For the listing underneath, give the count of lines containing the string "beside" and nothing further.

#### Exercise input ####

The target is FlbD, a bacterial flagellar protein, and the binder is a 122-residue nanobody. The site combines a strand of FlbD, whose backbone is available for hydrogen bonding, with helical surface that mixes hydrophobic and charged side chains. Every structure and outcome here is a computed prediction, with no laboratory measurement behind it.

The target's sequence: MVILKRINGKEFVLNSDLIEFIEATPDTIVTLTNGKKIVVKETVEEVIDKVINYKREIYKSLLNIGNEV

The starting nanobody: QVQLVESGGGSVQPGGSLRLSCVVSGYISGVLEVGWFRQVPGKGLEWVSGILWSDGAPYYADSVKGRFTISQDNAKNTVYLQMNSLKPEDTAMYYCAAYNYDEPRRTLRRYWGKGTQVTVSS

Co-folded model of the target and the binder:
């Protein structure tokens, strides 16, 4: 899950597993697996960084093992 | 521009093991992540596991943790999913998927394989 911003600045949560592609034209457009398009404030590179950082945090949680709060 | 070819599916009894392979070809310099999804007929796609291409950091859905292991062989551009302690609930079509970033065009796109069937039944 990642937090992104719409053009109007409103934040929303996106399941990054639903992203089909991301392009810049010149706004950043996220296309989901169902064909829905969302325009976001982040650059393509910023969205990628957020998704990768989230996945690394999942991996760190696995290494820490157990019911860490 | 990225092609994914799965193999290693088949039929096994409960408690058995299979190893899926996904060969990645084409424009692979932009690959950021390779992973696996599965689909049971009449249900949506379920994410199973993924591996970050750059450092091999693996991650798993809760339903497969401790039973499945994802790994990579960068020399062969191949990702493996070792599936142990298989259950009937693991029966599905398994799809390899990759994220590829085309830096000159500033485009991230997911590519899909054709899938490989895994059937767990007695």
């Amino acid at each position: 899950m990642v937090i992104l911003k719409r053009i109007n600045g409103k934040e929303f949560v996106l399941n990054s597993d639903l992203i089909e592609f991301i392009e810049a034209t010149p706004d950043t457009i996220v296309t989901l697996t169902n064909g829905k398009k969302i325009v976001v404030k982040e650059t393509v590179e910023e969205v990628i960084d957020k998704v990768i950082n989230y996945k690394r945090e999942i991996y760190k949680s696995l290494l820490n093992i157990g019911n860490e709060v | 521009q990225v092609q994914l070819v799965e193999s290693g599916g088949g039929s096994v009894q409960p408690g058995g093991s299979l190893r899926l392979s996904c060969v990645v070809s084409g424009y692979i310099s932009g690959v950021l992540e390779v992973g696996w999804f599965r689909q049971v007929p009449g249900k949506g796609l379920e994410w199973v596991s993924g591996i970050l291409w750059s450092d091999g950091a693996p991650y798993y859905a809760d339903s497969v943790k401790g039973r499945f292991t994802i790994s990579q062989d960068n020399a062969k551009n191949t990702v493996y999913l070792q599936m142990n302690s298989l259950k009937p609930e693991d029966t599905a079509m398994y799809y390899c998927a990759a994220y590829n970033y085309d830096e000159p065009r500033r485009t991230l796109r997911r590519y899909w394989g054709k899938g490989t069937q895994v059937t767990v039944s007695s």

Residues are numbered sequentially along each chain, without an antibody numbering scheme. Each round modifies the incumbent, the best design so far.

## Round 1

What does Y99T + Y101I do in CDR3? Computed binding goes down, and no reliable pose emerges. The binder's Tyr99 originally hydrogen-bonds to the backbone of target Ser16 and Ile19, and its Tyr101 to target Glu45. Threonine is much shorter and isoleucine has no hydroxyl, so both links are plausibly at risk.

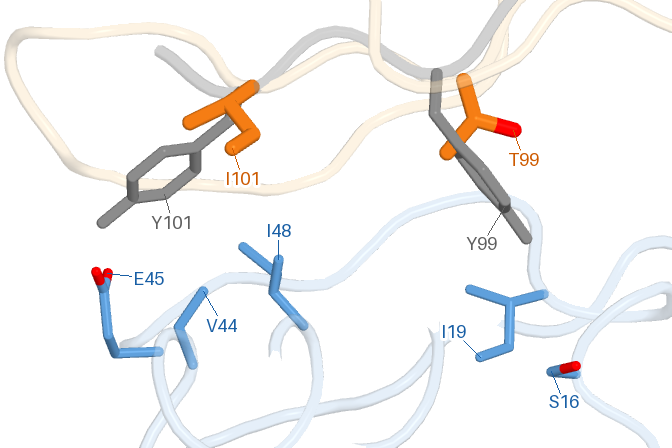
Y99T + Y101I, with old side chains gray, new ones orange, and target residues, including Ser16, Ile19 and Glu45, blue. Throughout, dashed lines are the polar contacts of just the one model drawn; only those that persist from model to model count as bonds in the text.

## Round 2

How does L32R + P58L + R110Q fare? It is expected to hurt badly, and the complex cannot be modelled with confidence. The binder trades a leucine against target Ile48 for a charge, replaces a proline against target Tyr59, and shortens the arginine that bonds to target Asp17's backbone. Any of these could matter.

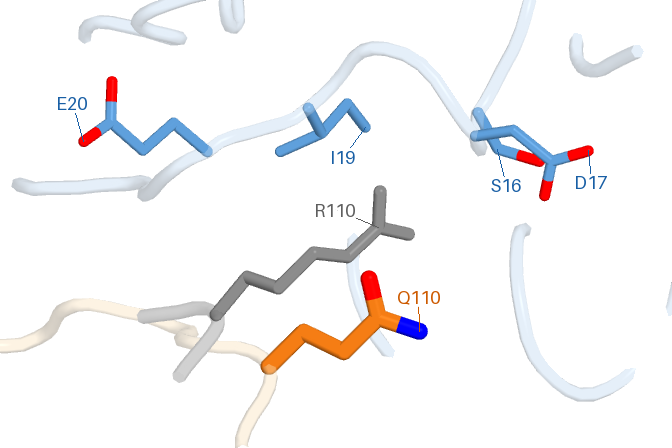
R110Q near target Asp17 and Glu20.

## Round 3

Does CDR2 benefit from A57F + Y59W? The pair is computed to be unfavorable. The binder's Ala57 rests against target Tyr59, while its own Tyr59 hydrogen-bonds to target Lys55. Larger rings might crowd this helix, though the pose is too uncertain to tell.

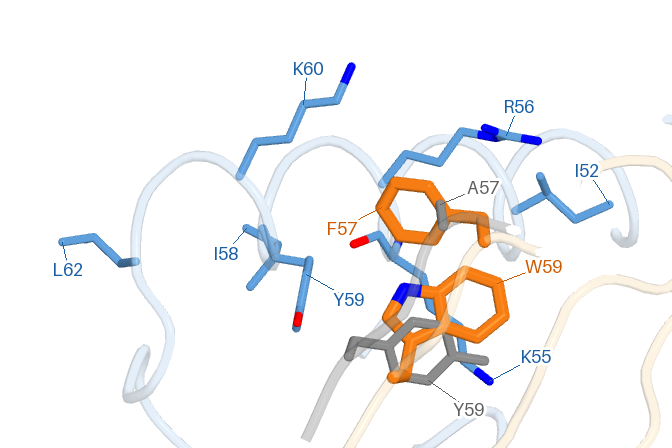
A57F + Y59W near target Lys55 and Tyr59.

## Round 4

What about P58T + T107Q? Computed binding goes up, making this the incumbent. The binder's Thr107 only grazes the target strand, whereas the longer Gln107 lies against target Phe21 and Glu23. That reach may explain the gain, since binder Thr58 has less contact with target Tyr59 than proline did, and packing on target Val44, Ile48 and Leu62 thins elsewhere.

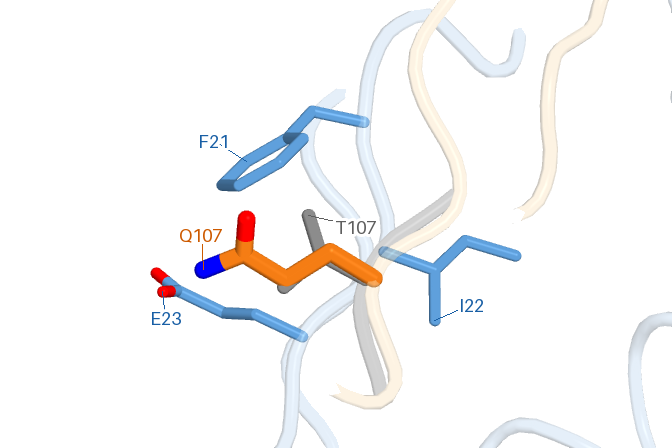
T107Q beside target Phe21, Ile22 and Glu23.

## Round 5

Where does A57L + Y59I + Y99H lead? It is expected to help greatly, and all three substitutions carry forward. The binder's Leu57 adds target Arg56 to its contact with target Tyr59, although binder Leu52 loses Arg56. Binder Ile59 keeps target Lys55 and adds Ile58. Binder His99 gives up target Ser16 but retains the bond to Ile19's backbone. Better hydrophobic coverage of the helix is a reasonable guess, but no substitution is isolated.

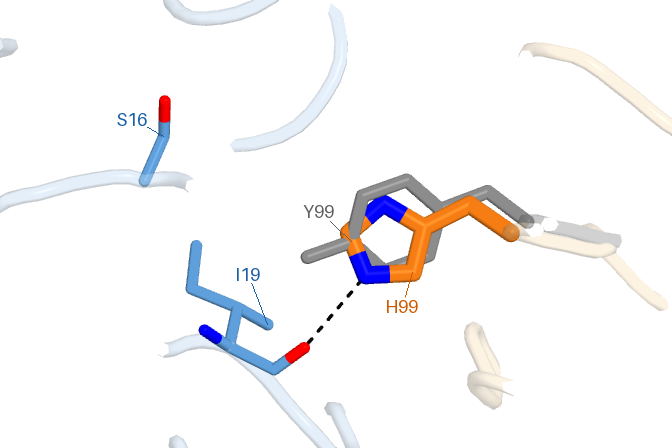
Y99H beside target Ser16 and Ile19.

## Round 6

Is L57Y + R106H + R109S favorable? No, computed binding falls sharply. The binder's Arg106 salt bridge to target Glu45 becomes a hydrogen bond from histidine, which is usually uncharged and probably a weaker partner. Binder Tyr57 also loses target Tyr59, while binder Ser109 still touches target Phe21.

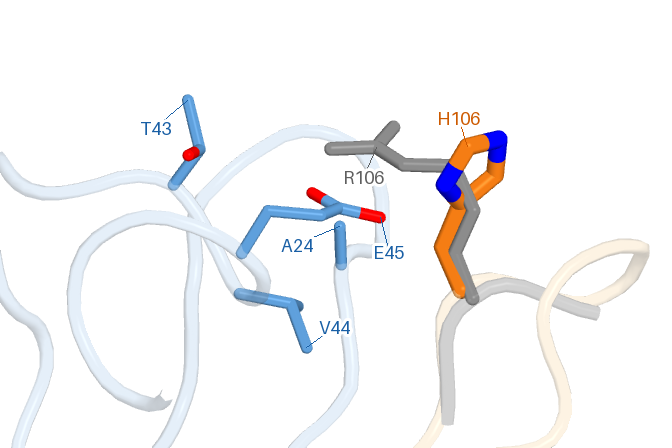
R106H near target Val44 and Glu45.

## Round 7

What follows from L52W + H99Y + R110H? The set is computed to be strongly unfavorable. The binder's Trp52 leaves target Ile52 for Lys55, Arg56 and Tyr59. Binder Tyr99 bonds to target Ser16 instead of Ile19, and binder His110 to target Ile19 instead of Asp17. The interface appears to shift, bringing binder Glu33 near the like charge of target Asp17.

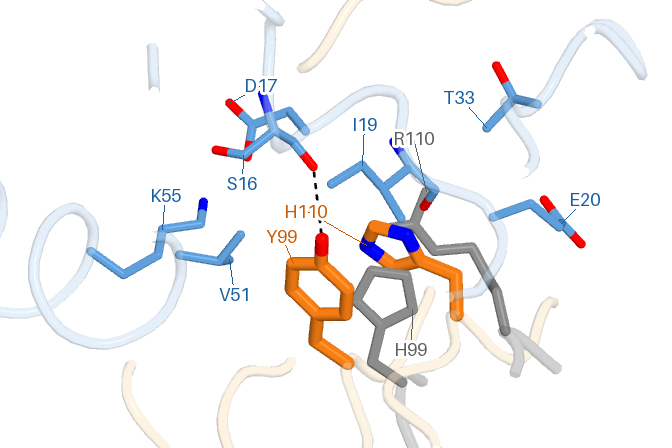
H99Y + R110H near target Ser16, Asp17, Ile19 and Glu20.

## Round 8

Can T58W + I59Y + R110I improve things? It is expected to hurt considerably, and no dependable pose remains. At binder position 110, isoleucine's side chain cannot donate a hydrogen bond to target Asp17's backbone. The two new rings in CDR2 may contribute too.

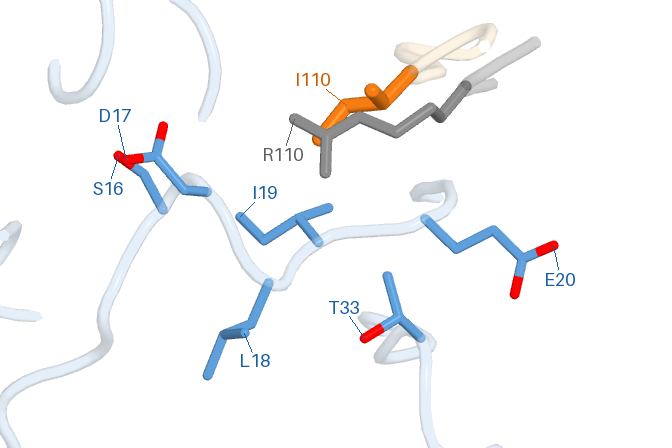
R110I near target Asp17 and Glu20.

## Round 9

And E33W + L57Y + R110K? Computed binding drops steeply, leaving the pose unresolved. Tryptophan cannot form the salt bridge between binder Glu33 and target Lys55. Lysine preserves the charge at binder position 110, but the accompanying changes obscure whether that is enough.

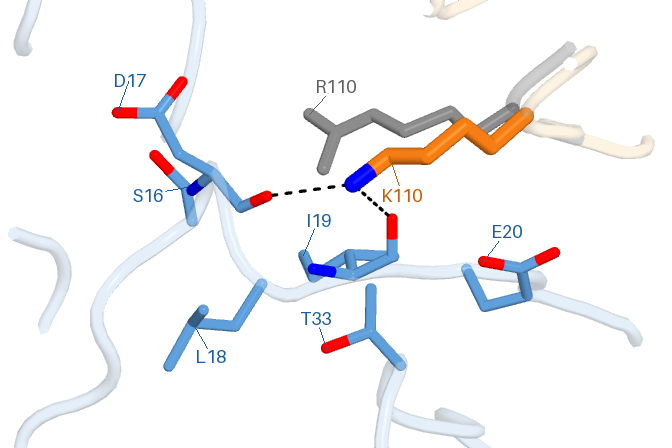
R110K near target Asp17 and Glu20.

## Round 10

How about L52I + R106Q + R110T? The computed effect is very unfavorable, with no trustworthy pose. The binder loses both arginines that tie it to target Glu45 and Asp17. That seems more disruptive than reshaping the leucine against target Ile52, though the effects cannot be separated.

####

Result of the exercise: 2